» Activity:
Work through the entries below and report how many lines include "domain". The number alone is the answer.
* * * * * * *
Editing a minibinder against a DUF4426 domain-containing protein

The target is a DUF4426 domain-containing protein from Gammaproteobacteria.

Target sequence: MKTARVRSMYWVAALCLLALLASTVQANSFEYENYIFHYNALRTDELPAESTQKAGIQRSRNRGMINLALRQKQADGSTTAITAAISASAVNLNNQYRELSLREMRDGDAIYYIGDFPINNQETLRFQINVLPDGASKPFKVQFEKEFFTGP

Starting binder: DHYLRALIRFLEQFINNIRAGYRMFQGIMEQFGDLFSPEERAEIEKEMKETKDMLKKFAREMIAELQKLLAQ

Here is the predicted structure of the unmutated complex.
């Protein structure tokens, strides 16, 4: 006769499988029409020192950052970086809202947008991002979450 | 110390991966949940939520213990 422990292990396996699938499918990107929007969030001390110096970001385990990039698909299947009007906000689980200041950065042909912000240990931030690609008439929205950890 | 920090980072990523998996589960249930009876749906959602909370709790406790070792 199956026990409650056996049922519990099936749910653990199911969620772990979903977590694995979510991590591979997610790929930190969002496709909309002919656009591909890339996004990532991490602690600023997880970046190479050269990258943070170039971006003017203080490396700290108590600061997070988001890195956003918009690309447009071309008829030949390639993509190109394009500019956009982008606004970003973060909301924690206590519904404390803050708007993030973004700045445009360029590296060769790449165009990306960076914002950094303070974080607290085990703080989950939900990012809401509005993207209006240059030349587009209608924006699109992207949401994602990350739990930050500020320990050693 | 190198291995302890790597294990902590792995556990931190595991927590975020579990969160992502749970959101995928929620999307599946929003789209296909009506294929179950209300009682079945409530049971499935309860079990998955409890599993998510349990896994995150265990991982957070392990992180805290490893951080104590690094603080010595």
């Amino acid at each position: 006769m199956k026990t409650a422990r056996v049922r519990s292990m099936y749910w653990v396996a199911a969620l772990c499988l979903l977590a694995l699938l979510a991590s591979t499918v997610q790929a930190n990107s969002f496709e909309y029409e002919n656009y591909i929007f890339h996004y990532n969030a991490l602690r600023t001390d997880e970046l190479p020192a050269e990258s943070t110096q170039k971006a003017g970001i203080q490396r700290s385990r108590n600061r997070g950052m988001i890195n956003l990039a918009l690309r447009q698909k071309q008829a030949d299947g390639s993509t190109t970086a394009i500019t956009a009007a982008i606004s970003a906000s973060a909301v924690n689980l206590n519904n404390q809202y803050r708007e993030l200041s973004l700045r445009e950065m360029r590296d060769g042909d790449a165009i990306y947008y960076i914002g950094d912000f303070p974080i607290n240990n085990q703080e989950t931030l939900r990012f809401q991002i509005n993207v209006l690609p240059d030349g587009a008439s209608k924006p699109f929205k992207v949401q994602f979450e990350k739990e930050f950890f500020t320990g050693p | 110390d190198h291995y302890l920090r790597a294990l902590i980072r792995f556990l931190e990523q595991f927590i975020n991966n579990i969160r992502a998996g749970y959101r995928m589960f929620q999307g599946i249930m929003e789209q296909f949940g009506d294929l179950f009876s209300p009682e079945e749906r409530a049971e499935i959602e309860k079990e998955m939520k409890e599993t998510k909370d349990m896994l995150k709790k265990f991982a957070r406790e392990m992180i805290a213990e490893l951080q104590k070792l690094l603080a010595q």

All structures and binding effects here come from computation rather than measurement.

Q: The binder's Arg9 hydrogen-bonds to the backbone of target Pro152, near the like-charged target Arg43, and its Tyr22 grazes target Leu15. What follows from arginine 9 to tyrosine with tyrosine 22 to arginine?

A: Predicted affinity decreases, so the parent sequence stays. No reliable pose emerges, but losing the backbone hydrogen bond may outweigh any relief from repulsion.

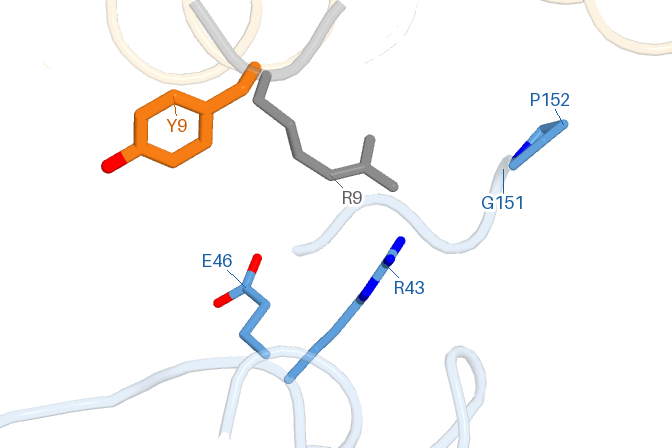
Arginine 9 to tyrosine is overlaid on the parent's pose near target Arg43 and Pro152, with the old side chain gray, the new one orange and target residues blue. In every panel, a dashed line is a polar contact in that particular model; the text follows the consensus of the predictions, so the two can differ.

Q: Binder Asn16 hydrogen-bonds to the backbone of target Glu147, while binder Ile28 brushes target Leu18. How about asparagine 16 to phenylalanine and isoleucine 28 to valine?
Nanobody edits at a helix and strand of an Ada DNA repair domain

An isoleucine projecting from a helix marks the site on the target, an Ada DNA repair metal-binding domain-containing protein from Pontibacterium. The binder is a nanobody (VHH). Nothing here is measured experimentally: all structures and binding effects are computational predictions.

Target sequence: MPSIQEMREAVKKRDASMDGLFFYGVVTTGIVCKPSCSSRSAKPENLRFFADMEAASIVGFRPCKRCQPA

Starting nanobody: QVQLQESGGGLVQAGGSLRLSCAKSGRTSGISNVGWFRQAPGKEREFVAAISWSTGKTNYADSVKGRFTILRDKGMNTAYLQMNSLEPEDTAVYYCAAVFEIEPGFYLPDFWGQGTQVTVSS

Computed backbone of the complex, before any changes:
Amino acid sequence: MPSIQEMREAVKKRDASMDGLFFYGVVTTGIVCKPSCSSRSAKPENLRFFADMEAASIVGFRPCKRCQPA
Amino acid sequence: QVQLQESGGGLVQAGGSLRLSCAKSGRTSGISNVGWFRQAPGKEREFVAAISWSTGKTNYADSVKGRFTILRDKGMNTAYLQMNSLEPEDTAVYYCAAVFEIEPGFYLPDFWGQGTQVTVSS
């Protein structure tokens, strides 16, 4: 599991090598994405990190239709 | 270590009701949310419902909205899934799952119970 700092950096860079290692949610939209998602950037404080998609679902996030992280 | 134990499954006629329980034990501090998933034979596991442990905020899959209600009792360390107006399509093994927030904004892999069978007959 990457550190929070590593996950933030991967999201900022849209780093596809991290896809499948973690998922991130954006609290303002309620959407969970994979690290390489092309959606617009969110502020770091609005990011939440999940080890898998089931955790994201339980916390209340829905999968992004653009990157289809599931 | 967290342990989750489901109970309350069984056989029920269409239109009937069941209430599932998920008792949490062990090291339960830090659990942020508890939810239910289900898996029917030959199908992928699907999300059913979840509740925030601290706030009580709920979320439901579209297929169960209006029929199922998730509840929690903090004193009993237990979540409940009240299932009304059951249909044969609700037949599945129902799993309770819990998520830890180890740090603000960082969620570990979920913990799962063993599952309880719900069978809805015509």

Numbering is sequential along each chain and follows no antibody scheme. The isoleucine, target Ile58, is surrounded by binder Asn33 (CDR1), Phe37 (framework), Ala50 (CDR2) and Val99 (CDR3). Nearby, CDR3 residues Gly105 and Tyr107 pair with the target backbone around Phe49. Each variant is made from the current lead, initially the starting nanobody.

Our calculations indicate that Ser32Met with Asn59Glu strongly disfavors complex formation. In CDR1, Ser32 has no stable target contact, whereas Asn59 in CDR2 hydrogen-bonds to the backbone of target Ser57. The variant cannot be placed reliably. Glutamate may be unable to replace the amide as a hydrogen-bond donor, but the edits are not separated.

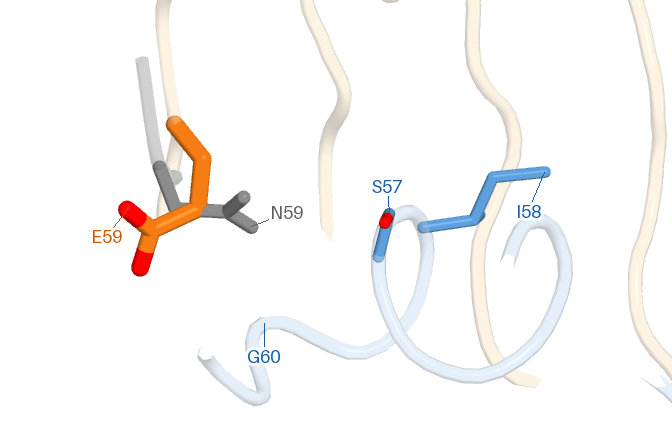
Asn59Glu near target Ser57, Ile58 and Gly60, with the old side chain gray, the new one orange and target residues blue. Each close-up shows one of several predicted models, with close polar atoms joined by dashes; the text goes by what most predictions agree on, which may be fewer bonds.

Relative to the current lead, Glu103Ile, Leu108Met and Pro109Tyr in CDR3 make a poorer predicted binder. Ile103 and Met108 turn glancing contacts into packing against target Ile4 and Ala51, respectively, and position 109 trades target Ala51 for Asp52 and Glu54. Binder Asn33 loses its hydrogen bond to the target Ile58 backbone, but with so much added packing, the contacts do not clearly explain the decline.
* * * * * * *
» Answer to this problem:
4